FRAUEN SCHREIBEN ÜBERS ESSEN

Italienische EiskreationItalienische Eiskreation

Die männlich dominierte Grillsaison ist vorbei, das Kochgeschehen zieht sich ins Innere des Hauses, in die Küche, an den Herd zurück. „Und drinnen waltet die züchtige Hausfrau…“ – der Vers aus Schillers „Lied von der Glocke“ fällt dem bildungsbürgerlich Beflissenen ein.

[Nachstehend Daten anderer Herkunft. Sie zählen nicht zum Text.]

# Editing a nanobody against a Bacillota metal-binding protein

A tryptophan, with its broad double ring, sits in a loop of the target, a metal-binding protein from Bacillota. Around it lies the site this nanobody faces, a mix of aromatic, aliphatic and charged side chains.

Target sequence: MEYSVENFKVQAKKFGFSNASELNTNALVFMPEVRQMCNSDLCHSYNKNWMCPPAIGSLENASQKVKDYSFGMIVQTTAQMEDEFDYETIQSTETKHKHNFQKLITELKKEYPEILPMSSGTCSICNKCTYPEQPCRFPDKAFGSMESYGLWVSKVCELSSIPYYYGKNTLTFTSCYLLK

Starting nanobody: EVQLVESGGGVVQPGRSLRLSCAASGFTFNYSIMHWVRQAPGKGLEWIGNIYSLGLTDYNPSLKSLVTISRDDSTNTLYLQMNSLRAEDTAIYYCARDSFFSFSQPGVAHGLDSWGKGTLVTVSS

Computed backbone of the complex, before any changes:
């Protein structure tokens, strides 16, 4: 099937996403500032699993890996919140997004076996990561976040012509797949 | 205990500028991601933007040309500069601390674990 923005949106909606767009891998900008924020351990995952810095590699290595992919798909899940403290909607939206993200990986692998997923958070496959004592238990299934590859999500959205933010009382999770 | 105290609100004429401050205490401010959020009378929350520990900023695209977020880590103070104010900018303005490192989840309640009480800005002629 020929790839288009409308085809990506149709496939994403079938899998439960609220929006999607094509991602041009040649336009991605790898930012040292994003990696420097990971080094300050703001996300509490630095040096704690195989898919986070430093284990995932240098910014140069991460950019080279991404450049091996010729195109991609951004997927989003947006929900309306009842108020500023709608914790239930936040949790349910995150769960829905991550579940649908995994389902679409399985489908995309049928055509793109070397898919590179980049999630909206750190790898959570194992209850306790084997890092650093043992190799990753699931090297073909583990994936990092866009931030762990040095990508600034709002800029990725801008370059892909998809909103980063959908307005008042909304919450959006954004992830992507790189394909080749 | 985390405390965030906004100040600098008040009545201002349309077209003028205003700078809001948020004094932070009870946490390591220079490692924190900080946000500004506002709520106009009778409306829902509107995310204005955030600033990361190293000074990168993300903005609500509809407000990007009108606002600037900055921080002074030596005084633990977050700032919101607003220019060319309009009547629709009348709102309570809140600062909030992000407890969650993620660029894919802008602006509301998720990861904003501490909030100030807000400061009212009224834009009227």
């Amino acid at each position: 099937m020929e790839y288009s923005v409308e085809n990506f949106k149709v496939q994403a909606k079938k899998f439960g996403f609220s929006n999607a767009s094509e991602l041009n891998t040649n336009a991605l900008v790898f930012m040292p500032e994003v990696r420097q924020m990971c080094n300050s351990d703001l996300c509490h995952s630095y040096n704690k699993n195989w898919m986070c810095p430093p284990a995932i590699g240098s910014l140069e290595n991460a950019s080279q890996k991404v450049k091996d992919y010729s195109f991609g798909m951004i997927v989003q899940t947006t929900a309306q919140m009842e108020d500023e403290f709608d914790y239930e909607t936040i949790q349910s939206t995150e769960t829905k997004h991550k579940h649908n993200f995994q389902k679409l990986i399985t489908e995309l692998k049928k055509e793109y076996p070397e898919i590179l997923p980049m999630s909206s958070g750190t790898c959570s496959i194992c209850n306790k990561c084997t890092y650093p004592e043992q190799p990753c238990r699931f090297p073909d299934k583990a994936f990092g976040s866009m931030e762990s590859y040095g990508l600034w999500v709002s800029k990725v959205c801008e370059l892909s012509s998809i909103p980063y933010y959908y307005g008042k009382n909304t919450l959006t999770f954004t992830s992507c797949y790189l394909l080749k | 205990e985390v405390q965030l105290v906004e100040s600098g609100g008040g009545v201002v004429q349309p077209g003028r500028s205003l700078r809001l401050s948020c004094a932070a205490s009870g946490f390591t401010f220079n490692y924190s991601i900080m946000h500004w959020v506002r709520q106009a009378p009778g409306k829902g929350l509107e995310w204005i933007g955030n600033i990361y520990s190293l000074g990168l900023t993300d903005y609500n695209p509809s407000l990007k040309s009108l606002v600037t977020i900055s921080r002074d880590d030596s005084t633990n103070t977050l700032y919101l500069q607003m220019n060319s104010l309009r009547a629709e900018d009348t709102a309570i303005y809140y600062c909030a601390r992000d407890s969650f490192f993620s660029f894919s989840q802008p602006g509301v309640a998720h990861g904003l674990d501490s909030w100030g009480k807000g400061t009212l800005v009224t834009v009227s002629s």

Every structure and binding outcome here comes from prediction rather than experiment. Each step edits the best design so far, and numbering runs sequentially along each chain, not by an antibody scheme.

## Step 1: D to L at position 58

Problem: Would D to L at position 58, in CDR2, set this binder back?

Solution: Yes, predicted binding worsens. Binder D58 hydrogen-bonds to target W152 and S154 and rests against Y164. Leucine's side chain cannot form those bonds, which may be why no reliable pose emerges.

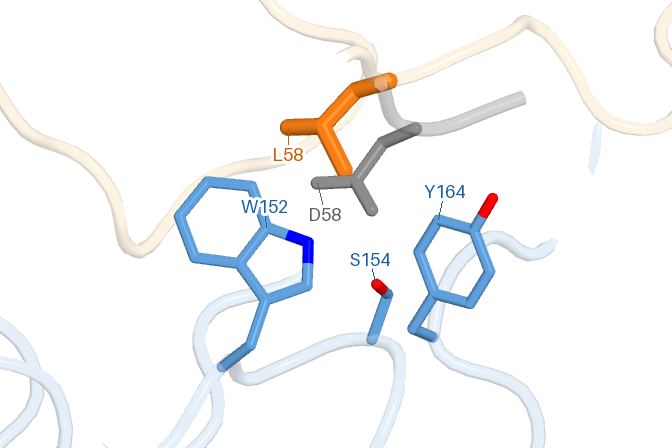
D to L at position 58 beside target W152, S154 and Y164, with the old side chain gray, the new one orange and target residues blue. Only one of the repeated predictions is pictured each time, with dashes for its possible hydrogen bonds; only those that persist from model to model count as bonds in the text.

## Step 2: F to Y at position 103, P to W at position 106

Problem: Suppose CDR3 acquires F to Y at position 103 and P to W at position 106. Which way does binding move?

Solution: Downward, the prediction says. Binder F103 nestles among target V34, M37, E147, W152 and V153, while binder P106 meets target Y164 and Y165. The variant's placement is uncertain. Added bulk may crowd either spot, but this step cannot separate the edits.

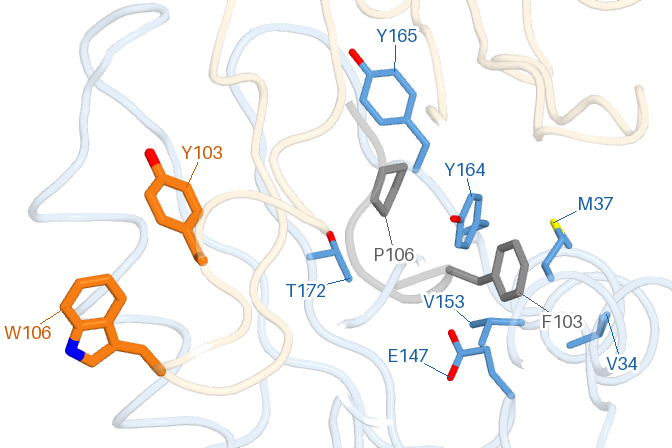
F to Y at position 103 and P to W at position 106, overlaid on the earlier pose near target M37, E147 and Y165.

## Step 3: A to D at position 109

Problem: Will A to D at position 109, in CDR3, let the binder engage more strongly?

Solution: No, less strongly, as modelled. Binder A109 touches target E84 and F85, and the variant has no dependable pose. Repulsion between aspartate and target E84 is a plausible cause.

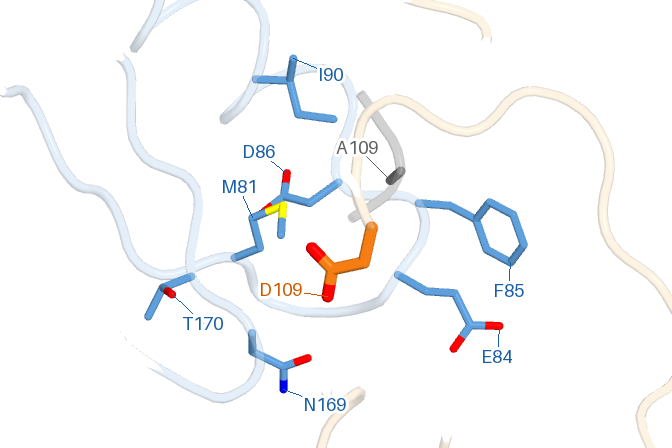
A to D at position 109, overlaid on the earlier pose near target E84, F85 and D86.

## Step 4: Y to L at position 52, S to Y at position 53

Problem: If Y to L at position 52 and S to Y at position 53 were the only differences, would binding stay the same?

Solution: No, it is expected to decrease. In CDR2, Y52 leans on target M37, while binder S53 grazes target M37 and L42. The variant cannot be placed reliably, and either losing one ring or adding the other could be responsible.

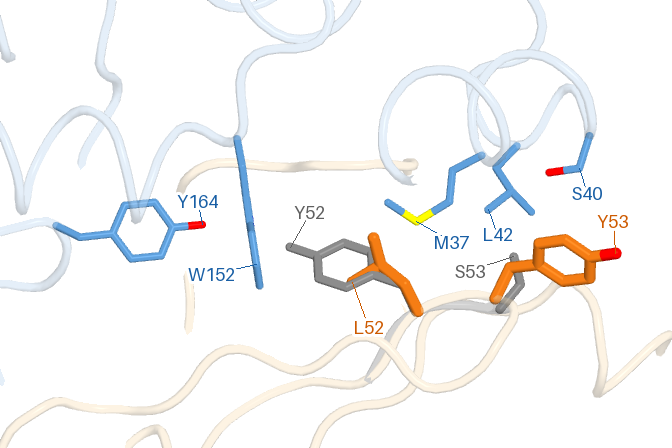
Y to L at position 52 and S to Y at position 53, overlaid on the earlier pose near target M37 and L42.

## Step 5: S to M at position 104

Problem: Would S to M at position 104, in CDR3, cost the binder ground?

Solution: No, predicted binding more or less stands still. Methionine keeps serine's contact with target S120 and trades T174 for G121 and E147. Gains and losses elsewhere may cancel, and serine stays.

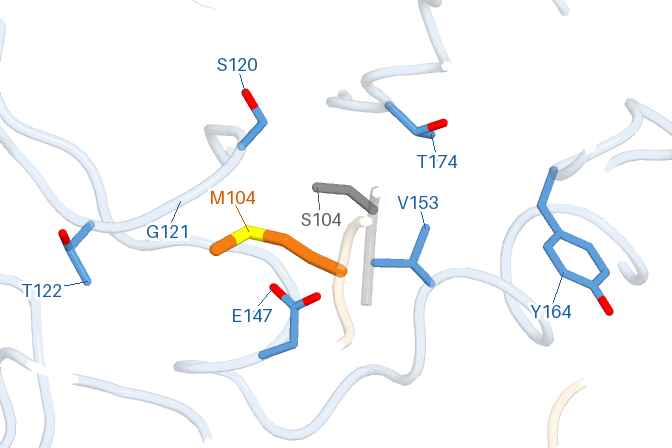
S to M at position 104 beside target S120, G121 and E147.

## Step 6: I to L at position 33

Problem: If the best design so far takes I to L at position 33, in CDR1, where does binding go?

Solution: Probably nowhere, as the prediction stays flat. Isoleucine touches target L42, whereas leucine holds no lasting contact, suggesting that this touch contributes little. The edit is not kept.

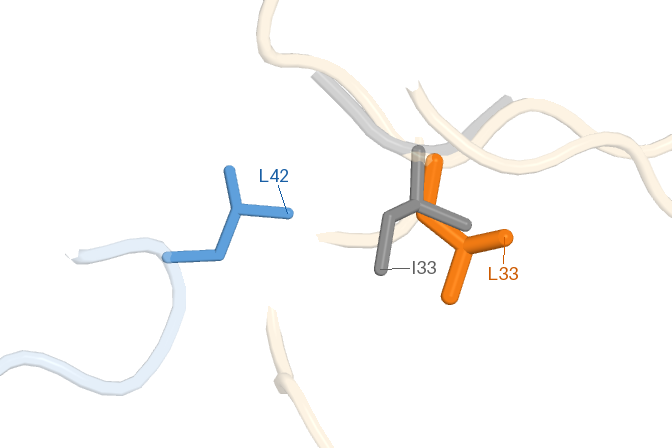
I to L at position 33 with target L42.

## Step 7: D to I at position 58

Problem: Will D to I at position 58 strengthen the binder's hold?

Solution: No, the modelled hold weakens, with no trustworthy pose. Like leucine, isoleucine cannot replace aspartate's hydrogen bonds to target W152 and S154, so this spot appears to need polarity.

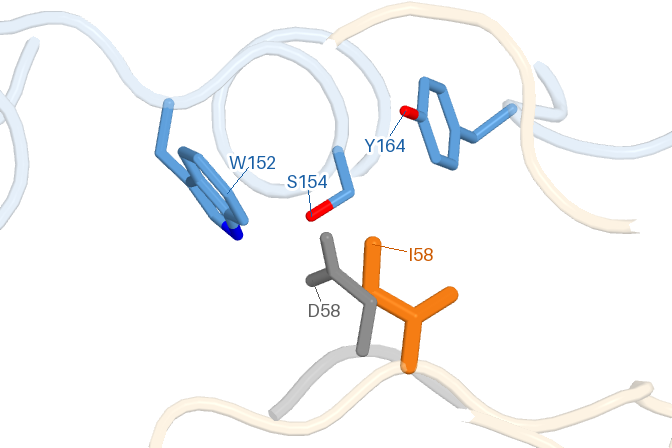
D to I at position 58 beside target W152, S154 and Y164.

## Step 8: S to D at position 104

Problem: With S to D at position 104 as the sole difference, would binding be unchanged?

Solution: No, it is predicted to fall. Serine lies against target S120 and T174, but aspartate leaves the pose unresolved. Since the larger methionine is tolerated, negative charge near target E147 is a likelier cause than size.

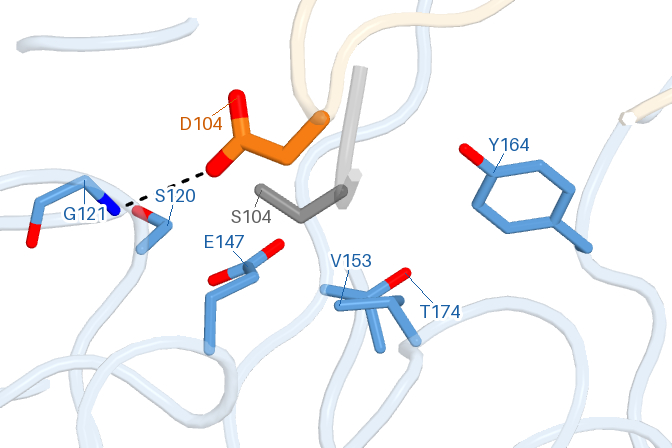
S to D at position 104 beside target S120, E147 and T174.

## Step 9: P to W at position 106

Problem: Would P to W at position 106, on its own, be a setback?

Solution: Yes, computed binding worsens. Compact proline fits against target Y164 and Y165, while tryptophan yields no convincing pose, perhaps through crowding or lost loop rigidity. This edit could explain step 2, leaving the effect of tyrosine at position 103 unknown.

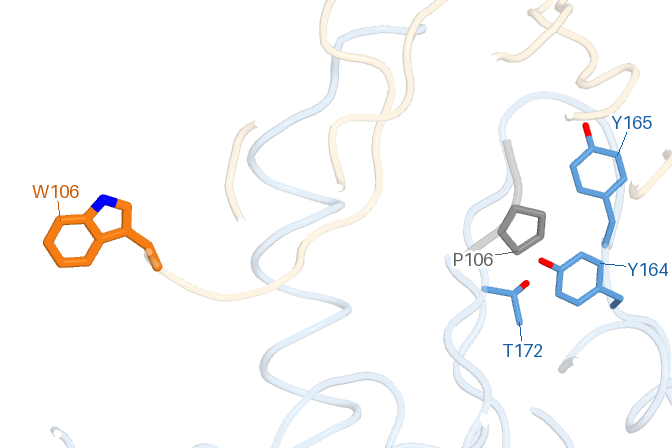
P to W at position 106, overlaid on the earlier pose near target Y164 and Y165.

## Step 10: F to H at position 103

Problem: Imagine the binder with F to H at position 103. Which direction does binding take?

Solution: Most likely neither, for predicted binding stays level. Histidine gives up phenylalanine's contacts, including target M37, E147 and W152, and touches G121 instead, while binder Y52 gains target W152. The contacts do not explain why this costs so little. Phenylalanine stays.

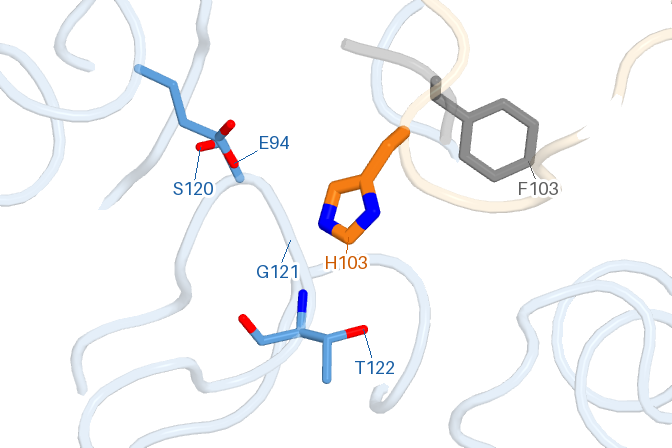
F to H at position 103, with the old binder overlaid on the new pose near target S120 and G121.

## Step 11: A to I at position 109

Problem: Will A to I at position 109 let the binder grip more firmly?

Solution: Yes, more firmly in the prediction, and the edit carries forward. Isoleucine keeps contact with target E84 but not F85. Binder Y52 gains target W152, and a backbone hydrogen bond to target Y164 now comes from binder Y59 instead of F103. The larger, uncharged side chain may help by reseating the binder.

Wie züchtig auch immer, hier gilt es, in Büchern die Rolle der Frau auch in kulinarischen Dingen hervorzuheben: Eine junge amerikanische Autorin, die von einem der berühmtesten US-Verlage einen sensationellen Vertrag erhielt, eine Schweizerische Köchin, die sich aus ihrer Küche zurückgezogen und ihr Wissen in einem Buch festgehalten hat und eine Grafikerin mit italienisch-kulinarischem Hintergrund sollen dabei zu Wort kommen.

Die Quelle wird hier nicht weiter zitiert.